De ninguna de esas cuatro sociedades —Guatemala, Río de Janeiro, Buenos Aires, Madrid— tendríamos la más mínima sospecha, si estos locos no hubieran contado unas historias que difícilmente superan los circuitos de los festivales internacionales de cine. Con una excepción, El pico, Eloy de la Iglesia, la película más vista en España en el año 1983.

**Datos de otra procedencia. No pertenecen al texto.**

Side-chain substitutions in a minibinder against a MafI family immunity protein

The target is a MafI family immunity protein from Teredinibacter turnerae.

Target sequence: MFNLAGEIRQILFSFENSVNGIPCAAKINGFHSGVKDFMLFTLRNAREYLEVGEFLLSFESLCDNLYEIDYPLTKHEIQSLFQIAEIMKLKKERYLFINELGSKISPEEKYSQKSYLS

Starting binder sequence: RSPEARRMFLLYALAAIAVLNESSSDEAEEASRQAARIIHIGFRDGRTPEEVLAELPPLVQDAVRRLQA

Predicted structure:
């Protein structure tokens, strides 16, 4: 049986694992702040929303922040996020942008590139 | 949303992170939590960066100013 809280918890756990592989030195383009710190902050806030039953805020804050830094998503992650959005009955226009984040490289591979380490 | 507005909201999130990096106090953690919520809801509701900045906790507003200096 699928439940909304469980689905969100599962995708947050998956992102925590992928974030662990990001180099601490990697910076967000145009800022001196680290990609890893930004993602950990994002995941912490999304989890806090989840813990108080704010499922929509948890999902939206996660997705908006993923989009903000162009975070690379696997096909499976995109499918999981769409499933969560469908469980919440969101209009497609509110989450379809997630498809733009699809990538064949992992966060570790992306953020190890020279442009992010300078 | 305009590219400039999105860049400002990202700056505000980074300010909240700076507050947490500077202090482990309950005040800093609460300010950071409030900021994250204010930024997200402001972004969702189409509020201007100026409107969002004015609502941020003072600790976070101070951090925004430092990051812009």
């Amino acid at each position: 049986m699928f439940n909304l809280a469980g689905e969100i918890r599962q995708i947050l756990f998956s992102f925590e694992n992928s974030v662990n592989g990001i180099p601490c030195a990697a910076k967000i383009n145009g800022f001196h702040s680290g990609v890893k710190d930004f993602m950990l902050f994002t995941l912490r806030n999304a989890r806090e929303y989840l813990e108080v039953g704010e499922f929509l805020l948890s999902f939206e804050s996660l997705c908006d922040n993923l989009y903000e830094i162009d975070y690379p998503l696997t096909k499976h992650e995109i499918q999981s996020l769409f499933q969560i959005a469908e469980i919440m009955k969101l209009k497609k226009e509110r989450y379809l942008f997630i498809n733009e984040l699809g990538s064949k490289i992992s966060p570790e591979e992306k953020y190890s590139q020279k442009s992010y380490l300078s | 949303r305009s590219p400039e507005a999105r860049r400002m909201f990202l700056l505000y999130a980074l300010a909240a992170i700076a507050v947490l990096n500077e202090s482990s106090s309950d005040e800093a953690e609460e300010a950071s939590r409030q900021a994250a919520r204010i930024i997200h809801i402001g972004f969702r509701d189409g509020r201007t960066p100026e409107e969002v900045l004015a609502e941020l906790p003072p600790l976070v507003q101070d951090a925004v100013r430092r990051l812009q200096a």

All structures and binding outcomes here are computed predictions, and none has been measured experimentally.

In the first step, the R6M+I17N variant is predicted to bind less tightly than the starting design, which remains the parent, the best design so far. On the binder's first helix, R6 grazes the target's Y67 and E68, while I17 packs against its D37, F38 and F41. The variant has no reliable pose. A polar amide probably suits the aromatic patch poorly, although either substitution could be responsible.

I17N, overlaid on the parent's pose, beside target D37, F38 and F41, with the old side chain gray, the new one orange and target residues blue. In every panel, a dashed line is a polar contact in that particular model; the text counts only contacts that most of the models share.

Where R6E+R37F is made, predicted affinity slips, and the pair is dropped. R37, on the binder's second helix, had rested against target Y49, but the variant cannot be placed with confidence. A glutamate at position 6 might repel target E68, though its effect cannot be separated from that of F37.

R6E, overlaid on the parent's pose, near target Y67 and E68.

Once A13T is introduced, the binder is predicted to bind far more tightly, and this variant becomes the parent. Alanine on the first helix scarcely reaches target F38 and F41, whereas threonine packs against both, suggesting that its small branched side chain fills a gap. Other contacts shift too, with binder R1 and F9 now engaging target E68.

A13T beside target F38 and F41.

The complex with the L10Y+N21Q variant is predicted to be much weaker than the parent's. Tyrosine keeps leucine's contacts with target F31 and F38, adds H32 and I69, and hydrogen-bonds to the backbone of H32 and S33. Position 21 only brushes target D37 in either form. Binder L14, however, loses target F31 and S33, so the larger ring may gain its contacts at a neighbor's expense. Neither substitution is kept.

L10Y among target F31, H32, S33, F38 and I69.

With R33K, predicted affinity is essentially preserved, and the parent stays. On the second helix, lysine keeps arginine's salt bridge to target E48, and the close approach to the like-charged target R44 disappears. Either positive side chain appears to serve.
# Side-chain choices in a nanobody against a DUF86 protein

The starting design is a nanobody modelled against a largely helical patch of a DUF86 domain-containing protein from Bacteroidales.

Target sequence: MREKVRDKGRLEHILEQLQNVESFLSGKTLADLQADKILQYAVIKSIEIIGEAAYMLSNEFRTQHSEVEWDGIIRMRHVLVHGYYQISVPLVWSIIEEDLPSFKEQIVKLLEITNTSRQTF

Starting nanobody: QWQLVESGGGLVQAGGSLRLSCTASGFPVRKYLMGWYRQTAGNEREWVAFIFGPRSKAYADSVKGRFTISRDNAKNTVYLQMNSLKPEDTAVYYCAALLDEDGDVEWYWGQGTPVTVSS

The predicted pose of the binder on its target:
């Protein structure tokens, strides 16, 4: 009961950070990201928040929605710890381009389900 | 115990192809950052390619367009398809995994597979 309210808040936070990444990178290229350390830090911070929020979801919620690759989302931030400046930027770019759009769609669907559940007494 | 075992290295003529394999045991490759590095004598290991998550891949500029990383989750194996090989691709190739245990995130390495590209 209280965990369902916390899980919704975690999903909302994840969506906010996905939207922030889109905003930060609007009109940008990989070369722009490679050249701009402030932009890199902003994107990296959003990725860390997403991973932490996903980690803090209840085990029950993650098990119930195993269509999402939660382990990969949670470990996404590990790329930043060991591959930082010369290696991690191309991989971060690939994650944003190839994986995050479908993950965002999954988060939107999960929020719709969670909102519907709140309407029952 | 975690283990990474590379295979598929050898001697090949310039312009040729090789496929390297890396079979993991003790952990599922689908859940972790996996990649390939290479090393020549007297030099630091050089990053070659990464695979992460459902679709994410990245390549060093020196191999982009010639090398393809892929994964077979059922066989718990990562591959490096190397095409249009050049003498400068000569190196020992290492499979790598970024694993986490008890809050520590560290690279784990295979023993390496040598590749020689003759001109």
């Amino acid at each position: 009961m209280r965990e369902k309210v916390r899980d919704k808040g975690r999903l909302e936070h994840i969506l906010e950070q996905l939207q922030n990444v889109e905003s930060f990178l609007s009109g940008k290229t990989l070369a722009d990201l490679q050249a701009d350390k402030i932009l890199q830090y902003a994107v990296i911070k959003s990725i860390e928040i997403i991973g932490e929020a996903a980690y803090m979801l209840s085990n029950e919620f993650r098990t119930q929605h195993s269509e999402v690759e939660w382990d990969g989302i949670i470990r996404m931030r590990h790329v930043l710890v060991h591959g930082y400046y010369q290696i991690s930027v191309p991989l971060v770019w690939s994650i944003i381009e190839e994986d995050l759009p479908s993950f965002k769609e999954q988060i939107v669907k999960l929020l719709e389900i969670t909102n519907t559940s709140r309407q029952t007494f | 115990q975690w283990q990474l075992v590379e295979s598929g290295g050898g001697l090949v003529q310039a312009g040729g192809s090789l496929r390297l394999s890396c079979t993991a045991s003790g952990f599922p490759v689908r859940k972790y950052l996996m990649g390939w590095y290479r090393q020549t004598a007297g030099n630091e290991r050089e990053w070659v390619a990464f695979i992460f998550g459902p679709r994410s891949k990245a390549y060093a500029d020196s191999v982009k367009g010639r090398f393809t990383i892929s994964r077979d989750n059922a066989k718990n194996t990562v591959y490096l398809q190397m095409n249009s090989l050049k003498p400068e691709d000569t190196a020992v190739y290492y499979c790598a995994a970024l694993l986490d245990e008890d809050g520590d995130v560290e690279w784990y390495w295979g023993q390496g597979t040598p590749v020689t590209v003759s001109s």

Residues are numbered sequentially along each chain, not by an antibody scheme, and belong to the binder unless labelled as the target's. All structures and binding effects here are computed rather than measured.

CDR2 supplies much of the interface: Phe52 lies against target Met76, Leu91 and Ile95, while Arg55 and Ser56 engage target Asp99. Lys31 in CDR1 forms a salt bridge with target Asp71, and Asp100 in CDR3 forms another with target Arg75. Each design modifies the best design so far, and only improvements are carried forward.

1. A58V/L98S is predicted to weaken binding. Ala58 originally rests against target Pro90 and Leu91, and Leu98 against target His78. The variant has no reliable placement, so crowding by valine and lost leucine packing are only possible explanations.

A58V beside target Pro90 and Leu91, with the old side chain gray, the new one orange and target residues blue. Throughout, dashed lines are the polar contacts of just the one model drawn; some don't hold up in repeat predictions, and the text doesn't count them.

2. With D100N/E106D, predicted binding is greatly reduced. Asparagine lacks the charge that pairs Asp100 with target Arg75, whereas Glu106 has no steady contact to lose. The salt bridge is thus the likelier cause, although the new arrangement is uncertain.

Cadejo blanco habla en realidad de la familia. Tóxica, pero familia al fin. La que te acoge cuando estás en la calle y no tienes otra expectativa de vida más que la delincuencia, la que te brinda protección a cambio de una lealtad inquebrantable: una vez se accede a la mara solo se sale de ella con la muerte, no se contempla la deserción o la disidencia. Como, además, la injusticia y el abandono de niños en familias latinoamericanas de estos barrios marginales es habitual, las edades a las que ingresan en las maras son muy tempranas. La organización supone la supervivencia para estos chavales al límite, pero también la extorsión: se ha de pagar con violencia, con favores debidos a la férrea jerarquía de la marabunta (término del que procede mara) al cobijo que se les brinda. Un fenómeno altamente tóxico, una espiral de brutalidad de la que es muy difícil salir con vida. Donde sus integrantes asumen su trágico destino con una naturalidad que desarma: morirán jóvenes, pero no serán bonitos cadáveres. Solo desgraciados.

* Braulio, camarada del Cineclub Lumiere, tuvo la oportunidad de estar en Puerto Barrios, población guatemalteca donde transcurre la historia que se nos cuenta. En su experiencia, «un lugar extremo donde la vida es tal cual se aprecia en la película: muy dura, pero donde la gente tiene un corazón de oro».